Another aspect of modern culture is that fashion emphases sexuality which has been especially prominent in the consumer fashion system. Changes in style and line of cut systematically relate to changing mores of sexuality such as the prominence of specific sexual and sensual bodily features (Chadwick, 2004). Because American culture has been so preoccupied with the 'problem' of femininity, women's fashions have responded frequently to discourses about sex. Gender-especially femininity-is worn through clothes.
But although clothes allude to persons as sexual beings, they do not automatically denote sexuality. This is most clear in the case of children's clothes. Although girls and boys are dressed differently according to sex, they are not expected to behave in a 'sex-typed' manner (Petracca and Sorapure 2006). Social and sexual identity is lodged in the way the body is worn (Chadwick, 2004). Fashion and its impact on society is a controversial aspect because it involves different agents and influences outside control of the mass market. Clothes are produced in large numbers and sold to mass markets.

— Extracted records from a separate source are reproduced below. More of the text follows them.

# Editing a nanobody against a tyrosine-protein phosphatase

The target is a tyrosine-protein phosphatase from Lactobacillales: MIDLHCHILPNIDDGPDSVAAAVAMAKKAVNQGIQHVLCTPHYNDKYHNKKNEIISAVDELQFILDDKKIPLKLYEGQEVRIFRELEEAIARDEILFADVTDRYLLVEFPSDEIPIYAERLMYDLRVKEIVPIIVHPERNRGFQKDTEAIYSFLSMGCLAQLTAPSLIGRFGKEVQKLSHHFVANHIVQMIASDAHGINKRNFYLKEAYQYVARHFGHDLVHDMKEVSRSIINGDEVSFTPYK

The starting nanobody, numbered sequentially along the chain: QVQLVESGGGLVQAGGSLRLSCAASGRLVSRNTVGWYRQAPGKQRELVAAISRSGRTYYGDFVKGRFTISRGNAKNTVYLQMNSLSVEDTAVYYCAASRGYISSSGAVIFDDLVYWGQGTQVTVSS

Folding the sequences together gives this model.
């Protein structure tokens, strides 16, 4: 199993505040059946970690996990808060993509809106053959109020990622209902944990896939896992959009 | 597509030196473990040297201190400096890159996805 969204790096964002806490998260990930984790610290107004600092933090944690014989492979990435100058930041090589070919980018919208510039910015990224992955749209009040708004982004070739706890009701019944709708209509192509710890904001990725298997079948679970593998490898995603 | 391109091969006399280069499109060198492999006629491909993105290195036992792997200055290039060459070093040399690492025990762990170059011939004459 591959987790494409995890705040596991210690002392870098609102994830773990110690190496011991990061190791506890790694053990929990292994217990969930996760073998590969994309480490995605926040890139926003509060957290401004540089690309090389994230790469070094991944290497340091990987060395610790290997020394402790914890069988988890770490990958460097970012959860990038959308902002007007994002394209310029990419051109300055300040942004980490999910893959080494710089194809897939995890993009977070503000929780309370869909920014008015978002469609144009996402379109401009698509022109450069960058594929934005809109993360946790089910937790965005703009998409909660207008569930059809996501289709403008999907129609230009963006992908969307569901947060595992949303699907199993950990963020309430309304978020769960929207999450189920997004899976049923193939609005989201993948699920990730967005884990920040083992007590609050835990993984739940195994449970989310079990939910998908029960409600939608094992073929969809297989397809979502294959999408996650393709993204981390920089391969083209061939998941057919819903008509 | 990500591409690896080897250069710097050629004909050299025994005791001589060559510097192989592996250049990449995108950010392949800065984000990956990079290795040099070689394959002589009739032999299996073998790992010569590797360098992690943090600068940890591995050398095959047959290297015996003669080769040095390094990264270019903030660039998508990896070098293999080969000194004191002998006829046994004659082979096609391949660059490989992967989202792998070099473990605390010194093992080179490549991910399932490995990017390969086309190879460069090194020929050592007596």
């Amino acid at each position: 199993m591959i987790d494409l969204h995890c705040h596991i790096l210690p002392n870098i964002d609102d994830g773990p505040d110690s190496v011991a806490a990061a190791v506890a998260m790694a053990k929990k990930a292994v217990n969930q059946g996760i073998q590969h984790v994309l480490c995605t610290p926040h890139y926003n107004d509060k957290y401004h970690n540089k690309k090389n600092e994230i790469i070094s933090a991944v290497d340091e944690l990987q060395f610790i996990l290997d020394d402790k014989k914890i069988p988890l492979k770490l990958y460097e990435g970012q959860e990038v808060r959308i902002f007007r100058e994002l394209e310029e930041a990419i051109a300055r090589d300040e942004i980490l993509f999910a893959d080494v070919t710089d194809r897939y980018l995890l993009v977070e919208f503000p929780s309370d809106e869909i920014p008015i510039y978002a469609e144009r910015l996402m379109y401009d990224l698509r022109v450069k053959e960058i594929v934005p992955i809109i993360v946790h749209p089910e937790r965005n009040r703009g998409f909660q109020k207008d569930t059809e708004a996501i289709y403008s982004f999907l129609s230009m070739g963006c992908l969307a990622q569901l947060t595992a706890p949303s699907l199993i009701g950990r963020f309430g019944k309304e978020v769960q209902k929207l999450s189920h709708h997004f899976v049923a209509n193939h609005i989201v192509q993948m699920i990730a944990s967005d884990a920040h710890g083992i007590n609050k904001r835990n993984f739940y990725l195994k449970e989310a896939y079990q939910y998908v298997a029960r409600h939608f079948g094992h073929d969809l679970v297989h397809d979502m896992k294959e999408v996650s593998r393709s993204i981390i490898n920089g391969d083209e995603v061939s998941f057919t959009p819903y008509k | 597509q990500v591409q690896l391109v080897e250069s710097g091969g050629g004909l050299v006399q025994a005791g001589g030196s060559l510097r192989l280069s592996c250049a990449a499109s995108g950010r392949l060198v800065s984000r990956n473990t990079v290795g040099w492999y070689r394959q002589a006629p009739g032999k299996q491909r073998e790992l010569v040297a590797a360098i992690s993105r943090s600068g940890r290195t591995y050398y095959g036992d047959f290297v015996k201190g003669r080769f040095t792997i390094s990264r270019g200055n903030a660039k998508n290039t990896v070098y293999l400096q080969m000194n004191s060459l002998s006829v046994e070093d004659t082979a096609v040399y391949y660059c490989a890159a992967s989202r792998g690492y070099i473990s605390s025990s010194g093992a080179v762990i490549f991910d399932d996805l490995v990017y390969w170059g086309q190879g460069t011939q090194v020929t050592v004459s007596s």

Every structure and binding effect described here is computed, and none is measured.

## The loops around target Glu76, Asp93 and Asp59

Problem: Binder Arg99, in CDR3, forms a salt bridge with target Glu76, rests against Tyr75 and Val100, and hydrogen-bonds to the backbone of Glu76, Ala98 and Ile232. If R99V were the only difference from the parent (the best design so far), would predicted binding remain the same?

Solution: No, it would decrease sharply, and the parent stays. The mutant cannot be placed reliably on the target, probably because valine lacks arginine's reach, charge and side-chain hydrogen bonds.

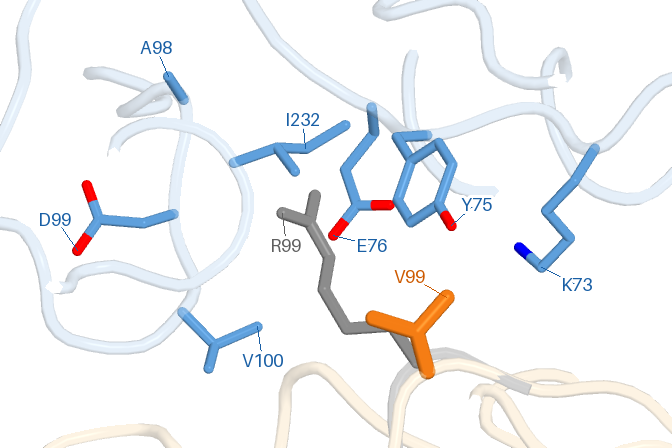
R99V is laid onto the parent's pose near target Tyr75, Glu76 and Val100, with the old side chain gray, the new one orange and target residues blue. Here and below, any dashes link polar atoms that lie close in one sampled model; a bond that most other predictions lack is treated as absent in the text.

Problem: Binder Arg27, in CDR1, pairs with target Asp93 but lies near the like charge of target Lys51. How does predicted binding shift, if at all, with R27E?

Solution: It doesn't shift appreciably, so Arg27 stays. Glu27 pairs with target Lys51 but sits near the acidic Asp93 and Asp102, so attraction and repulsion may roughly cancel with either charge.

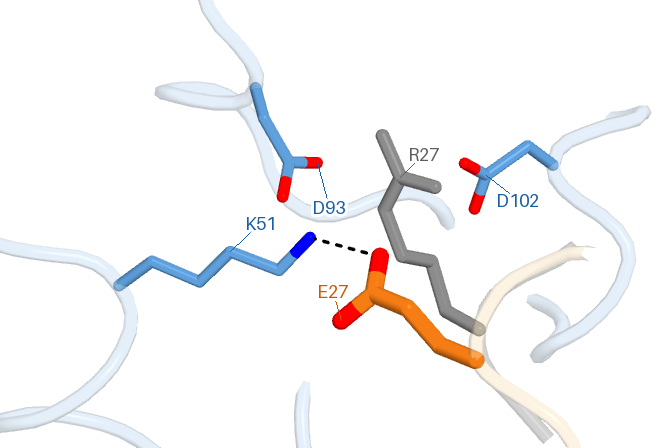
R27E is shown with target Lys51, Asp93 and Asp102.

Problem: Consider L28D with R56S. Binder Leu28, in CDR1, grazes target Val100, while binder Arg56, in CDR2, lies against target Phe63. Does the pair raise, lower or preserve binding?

Developments in reprographic techniques and expansion of the press enable fashion ideas to be disseminated to a popular audience and large market. Fashion is being democratized and made available to large numbers of people. On the other hand, fashion expansion and control of values and norms is often seen as a negative feature of fashion culture. Through processes of prestigious imitation, young girls construct a social persona from techniques of femininity including body trainings, codes of dress and decoration and mental techniques (acquired through imitation of friends, siblings, relatives, popular role models, magazines and television).